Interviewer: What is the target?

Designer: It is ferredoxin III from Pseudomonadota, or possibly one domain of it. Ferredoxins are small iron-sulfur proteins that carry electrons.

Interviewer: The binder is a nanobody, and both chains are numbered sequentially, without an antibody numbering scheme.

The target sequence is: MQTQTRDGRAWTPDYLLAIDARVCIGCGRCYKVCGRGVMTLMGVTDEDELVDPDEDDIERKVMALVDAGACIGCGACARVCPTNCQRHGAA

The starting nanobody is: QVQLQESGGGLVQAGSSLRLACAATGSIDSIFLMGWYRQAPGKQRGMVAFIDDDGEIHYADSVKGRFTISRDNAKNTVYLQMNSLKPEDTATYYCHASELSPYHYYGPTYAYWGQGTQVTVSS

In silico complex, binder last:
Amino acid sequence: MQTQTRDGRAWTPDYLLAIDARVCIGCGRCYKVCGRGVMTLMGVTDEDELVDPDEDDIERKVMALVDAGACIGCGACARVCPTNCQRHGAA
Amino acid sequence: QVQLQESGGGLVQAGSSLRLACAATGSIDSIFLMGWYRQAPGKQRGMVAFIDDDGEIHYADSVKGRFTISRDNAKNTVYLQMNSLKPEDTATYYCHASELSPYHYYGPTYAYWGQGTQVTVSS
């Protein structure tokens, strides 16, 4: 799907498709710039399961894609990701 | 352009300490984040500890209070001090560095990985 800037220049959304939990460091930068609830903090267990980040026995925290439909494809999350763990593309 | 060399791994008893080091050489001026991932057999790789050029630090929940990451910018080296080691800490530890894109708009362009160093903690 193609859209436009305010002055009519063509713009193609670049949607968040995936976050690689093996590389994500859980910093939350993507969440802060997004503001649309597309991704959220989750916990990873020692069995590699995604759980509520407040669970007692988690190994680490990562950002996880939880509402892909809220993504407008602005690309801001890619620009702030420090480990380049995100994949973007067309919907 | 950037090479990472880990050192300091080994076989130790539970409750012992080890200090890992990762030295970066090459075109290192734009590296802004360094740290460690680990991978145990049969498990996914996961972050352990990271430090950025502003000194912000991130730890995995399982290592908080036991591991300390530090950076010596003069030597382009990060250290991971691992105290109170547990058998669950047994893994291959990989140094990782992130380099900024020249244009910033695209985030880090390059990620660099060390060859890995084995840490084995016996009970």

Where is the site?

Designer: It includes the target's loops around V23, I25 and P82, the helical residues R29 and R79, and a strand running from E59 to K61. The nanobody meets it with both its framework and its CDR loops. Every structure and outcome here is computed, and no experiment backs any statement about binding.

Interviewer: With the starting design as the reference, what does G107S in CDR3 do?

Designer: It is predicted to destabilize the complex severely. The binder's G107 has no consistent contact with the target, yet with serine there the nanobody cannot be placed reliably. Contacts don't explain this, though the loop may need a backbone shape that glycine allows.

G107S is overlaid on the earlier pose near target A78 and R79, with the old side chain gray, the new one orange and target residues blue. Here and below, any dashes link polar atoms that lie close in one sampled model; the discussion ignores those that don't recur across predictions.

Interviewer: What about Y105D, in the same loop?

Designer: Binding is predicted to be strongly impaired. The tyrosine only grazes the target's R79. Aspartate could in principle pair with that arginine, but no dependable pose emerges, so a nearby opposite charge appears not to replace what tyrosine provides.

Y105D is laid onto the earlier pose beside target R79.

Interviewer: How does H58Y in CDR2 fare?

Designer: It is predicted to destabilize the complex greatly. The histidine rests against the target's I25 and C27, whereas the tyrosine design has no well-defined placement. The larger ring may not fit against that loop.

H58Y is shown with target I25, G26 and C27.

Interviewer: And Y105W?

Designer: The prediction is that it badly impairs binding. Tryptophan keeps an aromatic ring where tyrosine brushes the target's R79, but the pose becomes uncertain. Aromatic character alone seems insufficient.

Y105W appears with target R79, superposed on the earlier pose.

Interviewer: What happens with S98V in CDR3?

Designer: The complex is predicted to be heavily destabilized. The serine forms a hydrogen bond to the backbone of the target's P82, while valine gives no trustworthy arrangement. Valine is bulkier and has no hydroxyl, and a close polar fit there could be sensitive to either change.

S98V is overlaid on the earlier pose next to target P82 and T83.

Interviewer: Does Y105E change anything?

» **INSTRUCTIONS FOR THE TASK**
Across the entries above, how many lines contain the string "Designer"? The number alone is the answer.

» **ANSWER FOR THIS EXERCISE**
7